Penyebab gangguan jiwa dalam konsep ini adalah: factor biopsikososial dan respo
maladaptive saat ini. Aspek biologisnya menjadi masalah seperti: sering sakit maag,
migraine, batuk-batuk. Aspek psikologisnya mengalami banyak keluhan seperti : mudah
cemas, kurang percaya diri, perasaan bersalah, ragu-ragu, pemarah. Aspek sosialnya memiliki
masalah seperti : susah bergaul, menarik diri,tidak disukai, bermusuhan, tidak mampu
mendapatkan pekerjaan, dan sebagainya. Semua hal tersebut terakumulasi menjadi penyebab
gangguan jiwa. Fenomena tersebut muncul akibat ketidakmamupan dalam beradaptasi pada
masalah-masalah yang muncul saat ini dan tidak ada kaitannya dengan masa lalu.

6
Prinsip proses terapinya adalah menguatkan respon copinh adaptif, individu diupayakan
mengenal telebih dahulu kekuatan-kekuatan apa yang ada pada dirinya; kekuatan mana yang
dapat dipakai alternative pemecahan masalahnya.

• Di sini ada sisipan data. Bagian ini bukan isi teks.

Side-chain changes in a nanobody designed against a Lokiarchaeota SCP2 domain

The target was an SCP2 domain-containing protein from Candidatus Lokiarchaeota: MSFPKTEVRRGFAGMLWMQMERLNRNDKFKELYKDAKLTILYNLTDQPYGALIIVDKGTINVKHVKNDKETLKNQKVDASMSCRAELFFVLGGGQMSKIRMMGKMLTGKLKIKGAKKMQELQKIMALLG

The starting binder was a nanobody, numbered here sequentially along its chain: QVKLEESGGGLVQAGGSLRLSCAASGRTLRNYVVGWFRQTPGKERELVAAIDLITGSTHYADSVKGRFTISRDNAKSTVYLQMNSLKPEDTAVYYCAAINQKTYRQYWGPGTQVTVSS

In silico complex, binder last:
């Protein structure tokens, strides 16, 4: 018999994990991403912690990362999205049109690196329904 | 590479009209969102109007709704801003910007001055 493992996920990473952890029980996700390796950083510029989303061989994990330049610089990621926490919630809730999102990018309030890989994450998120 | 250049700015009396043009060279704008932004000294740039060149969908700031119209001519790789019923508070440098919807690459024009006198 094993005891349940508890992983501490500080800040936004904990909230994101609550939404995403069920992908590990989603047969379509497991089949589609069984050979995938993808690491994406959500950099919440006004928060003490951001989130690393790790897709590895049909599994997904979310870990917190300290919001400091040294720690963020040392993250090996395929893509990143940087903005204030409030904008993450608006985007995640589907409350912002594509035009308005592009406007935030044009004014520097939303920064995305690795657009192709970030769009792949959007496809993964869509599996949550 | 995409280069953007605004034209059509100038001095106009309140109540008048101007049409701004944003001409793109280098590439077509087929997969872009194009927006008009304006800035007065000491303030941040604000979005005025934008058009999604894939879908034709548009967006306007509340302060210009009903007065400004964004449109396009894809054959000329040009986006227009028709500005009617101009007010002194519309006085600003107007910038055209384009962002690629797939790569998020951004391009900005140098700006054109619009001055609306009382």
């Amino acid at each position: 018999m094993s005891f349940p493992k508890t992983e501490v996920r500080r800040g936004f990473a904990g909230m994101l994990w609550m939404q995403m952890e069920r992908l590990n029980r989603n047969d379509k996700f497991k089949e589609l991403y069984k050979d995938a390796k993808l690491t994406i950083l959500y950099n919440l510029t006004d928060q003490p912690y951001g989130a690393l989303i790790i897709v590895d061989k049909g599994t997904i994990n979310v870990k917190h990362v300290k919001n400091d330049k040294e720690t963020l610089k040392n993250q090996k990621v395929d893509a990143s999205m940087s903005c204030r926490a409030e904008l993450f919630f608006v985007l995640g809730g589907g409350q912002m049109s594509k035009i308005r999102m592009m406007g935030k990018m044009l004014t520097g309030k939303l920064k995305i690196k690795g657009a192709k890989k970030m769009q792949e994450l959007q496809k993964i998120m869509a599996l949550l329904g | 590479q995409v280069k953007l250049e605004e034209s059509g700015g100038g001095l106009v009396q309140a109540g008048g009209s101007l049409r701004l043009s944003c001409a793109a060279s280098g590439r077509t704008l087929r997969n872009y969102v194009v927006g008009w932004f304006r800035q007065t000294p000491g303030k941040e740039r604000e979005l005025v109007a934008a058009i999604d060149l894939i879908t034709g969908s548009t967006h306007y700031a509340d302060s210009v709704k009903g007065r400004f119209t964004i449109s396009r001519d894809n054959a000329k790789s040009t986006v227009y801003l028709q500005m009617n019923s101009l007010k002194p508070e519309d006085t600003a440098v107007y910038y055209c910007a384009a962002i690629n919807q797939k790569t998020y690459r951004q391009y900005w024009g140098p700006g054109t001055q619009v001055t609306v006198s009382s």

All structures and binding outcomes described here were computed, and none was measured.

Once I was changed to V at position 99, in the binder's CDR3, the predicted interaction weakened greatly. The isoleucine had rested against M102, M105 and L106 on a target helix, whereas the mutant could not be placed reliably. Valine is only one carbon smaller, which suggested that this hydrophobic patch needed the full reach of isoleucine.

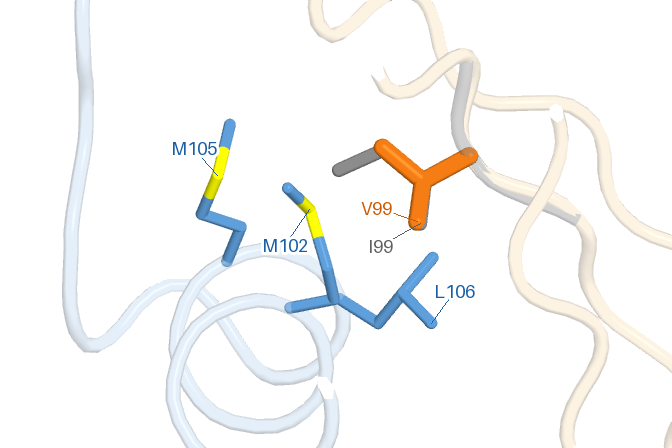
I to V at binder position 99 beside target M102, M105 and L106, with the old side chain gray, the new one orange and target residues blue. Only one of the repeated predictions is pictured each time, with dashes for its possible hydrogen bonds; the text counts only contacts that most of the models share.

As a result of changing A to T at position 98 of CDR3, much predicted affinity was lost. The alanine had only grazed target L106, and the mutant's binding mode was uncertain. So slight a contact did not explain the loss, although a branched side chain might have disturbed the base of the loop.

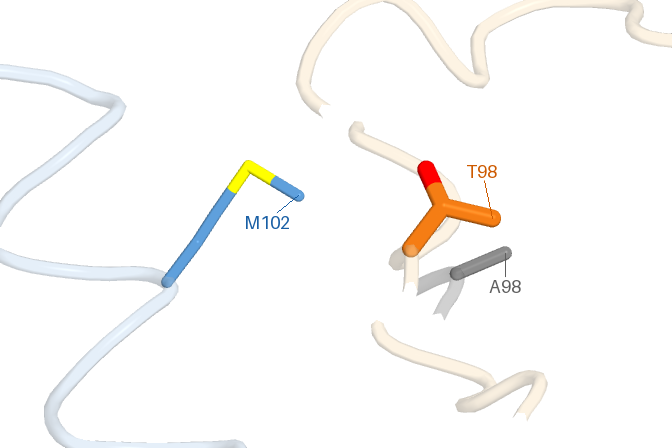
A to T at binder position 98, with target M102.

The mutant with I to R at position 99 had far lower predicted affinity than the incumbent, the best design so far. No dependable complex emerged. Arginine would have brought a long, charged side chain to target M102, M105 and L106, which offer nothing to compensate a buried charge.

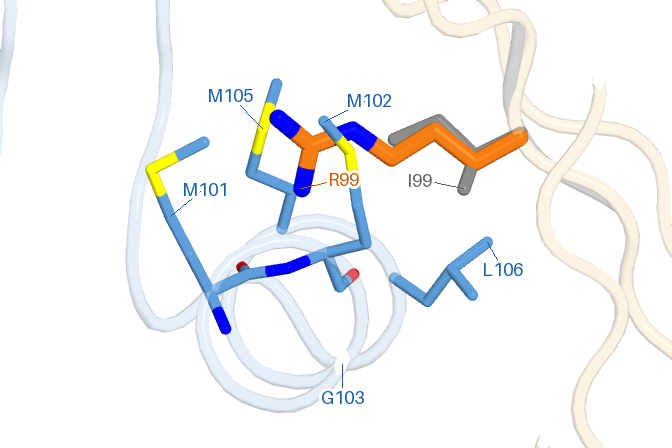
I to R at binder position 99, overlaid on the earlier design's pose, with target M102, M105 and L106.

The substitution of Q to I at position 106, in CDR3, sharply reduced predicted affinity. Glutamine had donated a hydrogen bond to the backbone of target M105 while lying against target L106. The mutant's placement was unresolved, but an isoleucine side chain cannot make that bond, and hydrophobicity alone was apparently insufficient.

Perawat harus membantu individu dalam melakukan identifikasi coping yang dimiliki
dan yang biasa digunakan klien. Terapist berupaya menjalin hubungan yang hangat dan
empatik dengan klien untuk menyiapkan coping klien yang adaptif.

6. Medica ( Meyer, Kraeplin)

Menurut konsep ini gangguan jiwa cenderung muncul akibat multifactor yang
kompleks meliputi: aspek fisik, genetic, lingkungan dan factor sosial. Sehingga focus
penatalaksanaannya harus lengkap melalui pemeriksaan diagnostic, terapi somatic,
farmakologik dan teknik interpersonal. Perawat berperan dalam berkolaborasi dengan tim
medis dalam melakukan prosedur diagnostic dan terapi jangka panjang, therapist berperan
dalam pemberian terapi, laporan mengenai dampak terapi, menentukan diagnose, dan
menentukan jenis pendekatan terapi yang digunakan.